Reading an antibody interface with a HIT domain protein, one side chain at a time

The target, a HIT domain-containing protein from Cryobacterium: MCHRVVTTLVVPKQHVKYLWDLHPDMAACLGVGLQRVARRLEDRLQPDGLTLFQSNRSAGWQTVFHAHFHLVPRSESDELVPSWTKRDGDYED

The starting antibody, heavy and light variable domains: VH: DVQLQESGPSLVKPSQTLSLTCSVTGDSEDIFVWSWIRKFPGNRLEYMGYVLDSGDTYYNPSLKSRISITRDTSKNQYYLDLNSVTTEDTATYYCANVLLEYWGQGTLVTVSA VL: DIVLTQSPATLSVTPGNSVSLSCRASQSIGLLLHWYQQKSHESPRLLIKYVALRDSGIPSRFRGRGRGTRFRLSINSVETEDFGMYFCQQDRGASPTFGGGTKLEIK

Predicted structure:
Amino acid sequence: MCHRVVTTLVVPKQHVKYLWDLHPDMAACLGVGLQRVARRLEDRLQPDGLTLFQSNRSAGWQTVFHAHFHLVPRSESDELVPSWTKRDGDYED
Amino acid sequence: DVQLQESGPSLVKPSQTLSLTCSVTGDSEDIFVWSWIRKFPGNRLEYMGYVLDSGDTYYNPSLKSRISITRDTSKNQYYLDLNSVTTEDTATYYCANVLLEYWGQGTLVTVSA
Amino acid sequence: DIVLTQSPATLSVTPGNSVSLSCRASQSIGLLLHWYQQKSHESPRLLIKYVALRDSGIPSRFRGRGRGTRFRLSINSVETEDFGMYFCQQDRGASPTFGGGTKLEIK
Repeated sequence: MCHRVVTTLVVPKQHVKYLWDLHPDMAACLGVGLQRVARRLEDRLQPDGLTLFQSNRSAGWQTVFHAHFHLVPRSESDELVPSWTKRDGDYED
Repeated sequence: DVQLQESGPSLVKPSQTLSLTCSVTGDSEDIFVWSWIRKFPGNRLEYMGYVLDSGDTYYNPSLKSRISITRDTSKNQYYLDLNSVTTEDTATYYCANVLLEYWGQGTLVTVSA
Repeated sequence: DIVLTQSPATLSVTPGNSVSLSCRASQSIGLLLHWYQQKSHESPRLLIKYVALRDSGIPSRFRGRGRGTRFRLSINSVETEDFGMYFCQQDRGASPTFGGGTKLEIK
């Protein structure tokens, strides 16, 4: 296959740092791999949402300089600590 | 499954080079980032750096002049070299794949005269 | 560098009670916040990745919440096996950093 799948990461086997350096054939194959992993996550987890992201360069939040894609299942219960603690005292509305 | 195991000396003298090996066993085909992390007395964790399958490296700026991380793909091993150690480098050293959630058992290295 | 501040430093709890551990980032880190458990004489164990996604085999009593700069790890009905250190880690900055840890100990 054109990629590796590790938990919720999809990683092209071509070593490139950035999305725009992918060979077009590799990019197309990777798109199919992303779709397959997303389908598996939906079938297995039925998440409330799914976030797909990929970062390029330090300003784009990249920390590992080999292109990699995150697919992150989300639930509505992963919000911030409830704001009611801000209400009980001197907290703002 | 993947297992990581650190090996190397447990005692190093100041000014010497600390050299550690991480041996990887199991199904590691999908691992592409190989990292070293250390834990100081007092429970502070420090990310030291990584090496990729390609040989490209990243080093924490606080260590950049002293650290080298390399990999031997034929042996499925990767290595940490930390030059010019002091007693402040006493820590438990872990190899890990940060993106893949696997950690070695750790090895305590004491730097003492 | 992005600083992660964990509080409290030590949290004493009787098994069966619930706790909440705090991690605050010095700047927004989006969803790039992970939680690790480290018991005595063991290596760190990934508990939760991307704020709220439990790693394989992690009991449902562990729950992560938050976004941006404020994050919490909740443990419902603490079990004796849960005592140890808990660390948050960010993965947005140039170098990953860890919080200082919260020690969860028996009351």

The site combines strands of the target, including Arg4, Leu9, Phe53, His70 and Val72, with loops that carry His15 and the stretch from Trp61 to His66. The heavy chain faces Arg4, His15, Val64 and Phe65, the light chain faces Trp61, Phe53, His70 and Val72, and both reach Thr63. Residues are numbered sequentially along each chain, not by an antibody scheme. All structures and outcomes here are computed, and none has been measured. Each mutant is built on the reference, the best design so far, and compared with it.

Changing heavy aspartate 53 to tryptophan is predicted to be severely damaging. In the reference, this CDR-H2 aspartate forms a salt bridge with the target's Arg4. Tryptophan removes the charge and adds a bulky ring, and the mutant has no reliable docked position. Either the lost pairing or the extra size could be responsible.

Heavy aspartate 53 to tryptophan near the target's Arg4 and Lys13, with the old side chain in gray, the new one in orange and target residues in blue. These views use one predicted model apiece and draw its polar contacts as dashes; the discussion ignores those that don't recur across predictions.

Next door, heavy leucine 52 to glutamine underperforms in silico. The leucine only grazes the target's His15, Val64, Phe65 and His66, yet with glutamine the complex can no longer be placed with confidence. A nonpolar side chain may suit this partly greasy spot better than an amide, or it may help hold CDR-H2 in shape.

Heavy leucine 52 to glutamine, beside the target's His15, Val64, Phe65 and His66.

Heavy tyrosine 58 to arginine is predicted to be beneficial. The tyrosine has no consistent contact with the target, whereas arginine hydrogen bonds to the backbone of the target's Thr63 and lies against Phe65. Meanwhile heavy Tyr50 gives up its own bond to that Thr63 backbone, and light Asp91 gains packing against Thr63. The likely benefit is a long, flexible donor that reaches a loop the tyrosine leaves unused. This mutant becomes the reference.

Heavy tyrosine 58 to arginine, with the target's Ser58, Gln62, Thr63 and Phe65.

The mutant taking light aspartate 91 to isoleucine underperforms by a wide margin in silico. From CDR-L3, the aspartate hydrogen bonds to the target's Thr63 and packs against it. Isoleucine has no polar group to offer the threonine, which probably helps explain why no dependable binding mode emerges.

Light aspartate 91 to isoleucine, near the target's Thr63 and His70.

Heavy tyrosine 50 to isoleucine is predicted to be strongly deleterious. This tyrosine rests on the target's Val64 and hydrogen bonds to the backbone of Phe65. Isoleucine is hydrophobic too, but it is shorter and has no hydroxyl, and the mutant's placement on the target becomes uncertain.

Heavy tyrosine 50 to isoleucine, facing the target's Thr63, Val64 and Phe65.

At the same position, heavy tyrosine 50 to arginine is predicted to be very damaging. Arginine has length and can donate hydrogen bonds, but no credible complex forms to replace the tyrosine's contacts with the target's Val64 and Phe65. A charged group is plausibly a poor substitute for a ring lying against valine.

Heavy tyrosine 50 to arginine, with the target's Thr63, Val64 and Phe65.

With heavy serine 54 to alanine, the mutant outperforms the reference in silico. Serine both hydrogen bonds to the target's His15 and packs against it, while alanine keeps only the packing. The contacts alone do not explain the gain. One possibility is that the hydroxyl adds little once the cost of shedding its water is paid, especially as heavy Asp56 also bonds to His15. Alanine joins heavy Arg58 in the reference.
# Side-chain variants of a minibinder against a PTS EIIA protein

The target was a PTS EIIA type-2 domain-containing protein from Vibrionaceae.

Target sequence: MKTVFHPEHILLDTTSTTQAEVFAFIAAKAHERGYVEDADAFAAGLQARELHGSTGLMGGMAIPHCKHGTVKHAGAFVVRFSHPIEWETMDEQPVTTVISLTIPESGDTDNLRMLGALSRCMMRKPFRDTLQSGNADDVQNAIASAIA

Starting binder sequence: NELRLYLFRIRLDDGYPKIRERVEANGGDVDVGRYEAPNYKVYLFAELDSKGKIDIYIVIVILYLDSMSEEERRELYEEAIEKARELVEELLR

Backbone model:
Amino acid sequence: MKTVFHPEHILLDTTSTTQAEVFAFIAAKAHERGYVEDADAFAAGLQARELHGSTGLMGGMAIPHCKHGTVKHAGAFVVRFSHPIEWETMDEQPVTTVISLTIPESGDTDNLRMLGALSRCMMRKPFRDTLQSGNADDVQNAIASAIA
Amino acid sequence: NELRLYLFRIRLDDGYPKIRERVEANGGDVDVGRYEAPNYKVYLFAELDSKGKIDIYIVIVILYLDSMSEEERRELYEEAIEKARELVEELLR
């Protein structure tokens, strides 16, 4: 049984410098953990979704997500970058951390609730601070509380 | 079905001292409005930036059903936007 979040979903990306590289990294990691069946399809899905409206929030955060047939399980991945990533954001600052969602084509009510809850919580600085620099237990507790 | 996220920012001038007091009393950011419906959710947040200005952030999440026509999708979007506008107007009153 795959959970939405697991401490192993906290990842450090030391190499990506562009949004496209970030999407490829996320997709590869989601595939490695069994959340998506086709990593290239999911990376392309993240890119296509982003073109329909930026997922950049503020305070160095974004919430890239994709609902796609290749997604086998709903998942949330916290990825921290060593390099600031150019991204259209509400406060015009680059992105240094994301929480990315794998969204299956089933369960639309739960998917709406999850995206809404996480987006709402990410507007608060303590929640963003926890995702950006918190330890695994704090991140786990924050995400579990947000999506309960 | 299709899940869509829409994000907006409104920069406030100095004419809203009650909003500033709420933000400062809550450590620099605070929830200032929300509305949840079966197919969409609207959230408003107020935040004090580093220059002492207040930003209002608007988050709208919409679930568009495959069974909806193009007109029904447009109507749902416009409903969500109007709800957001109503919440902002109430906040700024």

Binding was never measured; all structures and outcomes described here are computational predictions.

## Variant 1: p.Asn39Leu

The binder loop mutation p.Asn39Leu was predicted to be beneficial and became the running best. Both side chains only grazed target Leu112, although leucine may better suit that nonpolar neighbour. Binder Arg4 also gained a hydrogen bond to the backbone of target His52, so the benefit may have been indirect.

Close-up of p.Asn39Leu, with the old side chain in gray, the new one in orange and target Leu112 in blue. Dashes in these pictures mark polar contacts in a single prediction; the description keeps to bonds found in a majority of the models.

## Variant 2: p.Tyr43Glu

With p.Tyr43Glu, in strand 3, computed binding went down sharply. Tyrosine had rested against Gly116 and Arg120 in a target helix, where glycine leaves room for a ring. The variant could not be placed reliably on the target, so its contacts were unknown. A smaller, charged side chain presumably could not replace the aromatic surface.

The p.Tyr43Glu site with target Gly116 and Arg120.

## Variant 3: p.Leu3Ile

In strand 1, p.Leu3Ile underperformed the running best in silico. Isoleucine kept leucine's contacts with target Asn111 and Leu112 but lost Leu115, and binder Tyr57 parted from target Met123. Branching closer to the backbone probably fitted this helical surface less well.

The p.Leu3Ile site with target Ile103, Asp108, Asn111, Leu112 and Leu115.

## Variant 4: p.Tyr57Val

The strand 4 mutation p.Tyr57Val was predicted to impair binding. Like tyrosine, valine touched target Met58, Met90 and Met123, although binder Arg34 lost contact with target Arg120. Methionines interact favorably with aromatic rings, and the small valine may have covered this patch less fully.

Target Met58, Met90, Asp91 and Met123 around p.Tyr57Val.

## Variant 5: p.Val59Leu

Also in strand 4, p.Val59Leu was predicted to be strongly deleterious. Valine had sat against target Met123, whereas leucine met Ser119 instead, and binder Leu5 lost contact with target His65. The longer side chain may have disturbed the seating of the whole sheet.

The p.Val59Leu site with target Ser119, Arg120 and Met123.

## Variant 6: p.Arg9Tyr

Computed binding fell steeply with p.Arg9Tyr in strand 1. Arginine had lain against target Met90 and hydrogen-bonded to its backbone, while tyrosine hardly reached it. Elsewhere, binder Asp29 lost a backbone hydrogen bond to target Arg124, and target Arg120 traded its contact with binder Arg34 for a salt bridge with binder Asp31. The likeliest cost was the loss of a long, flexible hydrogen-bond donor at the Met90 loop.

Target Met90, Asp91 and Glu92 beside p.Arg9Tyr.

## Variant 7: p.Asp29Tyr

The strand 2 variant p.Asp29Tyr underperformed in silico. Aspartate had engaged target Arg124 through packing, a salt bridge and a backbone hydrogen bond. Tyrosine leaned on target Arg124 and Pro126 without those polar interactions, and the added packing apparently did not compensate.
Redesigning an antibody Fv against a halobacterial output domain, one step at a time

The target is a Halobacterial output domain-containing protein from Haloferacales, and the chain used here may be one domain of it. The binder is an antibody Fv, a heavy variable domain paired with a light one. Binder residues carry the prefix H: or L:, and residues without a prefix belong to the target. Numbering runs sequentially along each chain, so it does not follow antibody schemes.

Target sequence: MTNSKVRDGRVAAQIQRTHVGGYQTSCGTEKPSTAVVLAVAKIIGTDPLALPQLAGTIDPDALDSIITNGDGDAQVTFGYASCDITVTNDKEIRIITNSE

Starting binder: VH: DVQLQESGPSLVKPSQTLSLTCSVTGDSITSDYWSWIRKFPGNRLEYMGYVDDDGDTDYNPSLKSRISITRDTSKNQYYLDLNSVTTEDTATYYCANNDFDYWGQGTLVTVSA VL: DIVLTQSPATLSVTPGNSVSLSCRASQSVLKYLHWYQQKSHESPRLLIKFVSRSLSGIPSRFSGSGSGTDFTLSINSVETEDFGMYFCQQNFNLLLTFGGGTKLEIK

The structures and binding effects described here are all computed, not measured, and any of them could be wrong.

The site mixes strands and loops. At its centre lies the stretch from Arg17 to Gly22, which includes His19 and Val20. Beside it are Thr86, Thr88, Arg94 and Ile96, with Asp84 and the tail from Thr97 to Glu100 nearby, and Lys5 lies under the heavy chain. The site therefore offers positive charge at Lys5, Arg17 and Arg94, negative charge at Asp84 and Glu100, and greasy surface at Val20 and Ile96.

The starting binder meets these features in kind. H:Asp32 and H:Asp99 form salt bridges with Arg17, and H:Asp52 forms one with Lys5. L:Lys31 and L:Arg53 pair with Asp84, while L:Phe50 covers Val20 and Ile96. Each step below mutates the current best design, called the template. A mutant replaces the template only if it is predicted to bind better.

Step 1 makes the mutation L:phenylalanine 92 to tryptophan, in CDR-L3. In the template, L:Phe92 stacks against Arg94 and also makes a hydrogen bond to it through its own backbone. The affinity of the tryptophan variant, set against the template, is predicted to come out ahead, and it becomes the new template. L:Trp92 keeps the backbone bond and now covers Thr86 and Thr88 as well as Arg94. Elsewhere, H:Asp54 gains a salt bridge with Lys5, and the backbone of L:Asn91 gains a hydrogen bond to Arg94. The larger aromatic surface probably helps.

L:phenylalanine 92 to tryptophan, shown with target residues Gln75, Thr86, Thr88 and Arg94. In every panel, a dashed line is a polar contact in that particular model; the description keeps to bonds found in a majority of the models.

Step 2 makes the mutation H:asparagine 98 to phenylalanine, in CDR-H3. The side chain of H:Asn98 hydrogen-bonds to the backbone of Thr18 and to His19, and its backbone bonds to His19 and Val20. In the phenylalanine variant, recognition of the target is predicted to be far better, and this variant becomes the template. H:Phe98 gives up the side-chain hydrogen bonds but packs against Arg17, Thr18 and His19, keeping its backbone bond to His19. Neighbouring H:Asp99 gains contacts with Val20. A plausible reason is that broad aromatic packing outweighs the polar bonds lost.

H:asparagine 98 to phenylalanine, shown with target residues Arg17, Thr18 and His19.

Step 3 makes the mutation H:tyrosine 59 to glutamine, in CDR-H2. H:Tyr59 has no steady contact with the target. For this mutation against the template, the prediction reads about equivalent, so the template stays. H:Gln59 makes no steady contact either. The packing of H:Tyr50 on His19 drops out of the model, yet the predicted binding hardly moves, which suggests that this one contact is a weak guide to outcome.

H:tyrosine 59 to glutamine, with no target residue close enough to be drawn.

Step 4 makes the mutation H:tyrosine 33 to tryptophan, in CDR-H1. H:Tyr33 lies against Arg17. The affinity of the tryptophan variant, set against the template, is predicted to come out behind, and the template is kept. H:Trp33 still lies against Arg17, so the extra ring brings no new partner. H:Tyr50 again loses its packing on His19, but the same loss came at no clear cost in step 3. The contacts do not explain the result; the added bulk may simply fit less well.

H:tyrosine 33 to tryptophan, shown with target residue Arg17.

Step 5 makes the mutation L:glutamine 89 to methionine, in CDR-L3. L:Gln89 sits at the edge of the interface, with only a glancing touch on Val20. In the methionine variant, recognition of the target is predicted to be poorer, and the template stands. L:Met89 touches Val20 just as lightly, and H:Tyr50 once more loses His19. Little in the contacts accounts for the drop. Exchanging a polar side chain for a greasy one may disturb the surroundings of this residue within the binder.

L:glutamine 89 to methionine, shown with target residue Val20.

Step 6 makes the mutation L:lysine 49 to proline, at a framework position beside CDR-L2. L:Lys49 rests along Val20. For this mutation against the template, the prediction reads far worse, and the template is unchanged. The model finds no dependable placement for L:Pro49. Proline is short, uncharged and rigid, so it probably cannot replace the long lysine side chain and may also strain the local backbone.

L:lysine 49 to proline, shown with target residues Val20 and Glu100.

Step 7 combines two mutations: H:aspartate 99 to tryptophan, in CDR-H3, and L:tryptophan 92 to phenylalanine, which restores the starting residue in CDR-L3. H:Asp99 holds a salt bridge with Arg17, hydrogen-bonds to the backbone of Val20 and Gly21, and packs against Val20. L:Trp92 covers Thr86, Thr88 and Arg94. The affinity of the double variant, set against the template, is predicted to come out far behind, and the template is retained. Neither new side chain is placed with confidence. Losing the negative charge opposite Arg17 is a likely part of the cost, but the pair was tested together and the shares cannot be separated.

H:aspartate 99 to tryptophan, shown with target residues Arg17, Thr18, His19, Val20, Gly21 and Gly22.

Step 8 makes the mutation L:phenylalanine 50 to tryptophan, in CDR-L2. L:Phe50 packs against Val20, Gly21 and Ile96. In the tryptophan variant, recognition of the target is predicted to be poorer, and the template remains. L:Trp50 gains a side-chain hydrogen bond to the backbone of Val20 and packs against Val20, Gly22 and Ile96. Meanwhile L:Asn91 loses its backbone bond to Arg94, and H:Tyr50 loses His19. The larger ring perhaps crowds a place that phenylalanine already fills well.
|---|
Task to carry out ::
Please give an exact copy of the entries above, from the line with "Step 6 makes" down to the line with "L:lysine 49 to proline, shown", inclusive, and nothing else.

Exercise response ::
Step 6 makes the mutation L:lysine 49 to proline, at a framework position beside CDR-L2. L:Lys49 rests along Val20. For this mutation against the template, the prediction reads far worse, and the template is unchanged. The model finds no dependable placement for L:Pro49. Proline is short, uncharged and rigid, so it probably cannot replace the long lysine side chain and may also strain the local backbone.

L:lysine 49 to proline, shown with target residues Val20 and Glu100.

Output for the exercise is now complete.